Denn nun lässt der Kapitän wissen, dass er keineswegs zur Tagesordnung übergehen werde und deshalb ernsthaft daran denke, den Verein zu verlassen. Selbstverständlich ist es Maltritz‘ gutes Recht, die beleidigte Leberwurst zu geben. Bevor er allerdings fortfährt, seine gekränkte Fußballerehre für einen Vereinswechsel verantwortlich zu machen, für den vermutlich  ein lukratives Angebot eines Ligakonkurrenten der wahre Beweggrund ist, seien dem netten Menschen noch einige Fakten zur weiteren Abwägung an die Hand gegeben.

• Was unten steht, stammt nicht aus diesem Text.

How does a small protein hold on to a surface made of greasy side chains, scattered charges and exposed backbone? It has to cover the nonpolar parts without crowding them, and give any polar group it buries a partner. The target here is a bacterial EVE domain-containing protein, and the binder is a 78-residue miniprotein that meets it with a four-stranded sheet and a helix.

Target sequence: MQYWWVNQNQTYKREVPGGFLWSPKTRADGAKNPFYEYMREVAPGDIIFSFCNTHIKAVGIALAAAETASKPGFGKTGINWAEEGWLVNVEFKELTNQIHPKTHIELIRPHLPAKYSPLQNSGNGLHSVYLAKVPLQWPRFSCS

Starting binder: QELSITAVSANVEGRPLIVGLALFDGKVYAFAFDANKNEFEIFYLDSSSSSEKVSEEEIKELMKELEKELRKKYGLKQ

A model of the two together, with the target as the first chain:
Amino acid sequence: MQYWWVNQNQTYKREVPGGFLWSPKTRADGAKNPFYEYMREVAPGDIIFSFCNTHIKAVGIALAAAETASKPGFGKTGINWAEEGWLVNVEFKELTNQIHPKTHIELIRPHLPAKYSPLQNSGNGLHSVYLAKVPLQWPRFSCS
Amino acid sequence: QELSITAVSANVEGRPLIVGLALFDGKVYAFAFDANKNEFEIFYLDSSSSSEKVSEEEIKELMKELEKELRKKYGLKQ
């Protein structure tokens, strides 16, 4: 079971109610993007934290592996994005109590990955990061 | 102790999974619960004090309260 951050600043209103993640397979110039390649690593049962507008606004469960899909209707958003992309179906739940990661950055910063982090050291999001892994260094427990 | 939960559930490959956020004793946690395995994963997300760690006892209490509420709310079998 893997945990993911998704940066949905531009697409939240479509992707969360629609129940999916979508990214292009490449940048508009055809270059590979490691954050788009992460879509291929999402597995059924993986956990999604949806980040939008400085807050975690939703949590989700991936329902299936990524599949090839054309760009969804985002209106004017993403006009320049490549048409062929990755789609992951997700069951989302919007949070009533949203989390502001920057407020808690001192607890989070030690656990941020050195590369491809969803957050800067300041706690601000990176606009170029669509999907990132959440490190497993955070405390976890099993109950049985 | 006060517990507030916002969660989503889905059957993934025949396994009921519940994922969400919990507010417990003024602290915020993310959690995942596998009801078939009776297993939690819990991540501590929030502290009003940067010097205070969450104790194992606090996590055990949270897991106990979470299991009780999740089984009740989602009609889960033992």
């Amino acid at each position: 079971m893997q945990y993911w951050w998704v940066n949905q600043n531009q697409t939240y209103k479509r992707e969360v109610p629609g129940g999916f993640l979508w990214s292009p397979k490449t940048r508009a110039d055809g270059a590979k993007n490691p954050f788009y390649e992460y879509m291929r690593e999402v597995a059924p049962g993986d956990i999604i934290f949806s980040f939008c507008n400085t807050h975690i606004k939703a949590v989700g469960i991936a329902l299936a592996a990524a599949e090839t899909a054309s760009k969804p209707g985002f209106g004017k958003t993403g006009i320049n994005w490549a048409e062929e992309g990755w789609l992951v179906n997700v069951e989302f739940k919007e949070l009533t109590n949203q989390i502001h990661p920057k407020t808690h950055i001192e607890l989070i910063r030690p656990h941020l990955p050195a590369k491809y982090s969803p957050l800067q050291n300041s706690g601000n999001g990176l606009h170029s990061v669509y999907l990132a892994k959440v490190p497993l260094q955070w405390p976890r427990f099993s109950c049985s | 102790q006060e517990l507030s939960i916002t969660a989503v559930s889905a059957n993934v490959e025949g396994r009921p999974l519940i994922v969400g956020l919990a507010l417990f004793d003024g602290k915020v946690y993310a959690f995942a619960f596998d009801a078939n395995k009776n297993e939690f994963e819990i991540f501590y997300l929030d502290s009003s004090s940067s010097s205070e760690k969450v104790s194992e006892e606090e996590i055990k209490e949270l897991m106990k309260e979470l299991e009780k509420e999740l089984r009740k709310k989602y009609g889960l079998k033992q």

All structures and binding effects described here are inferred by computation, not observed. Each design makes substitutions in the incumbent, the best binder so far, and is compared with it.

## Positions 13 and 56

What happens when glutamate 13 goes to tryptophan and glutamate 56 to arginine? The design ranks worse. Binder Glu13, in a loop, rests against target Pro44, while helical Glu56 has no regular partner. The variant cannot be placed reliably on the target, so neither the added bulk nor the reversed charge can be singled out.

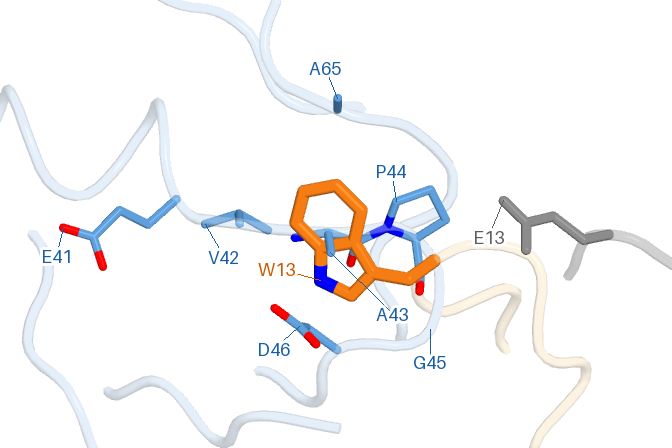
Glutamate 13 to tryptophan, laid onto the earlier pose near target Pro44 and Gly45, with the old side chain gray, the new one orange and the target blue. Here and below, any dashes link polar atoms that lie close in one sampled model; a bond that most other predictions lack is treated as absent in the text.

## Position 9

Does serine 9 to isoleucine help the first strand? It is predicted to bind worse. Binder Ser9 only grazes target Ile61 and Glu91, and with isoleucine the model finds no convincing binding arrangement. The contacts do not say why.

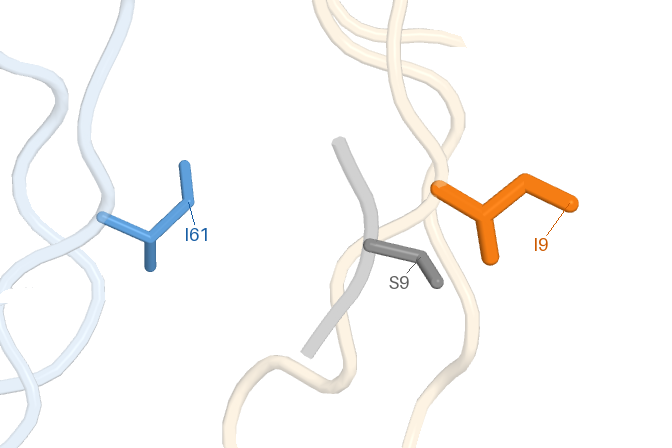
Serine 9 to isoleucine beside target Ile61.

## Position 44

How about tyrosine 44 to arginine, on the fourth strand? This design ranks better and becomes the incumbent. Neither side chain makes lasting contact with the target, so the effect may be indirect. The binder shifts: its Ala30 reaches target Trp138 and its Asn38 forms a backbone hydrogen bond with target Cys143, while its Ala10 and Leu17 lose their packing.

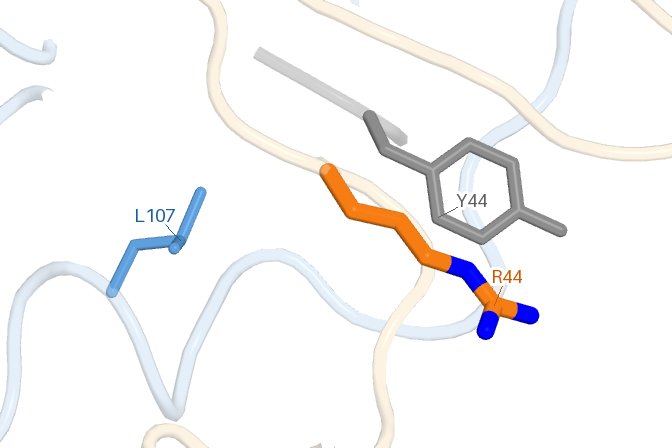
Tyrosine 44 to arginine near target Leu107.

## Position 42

Denn schließlich kommt auch ein Marcel Maltritz in die Jahre. Die soliden Leistungen des Magdeburgers für den VfL in den letzten sechs Jahren können inzwischen andere auch erbringen, vielleicht sogar noch ein bisschen mehr. Das ist die Erkenntnis der vergangenen Saison. Als sich am 19. Spieltag die etatmäßige Innenverteidigung des VfL innerhalb einer halben Stunde in Wolfsburg verletzt abmeldete, wurden Maltritz/Yahia durch ein bundesligaunerfahrenes Bürschchen und einen umgepolten Außenverteidiger derart gut vertreten, dass die Mannschaft in sechs maltritzfreien Spielen unglaubliche 14 Punkte machte, die maßgeblich den späteren Klassenverbleib sicherten. Als der Käpt'n wieder an Bord war, reichte es in den verbleibenden neun Partien nur zu mickrigen sieben Punkten, und es wurde noch einmal richtig spannend im Tabellenkeller.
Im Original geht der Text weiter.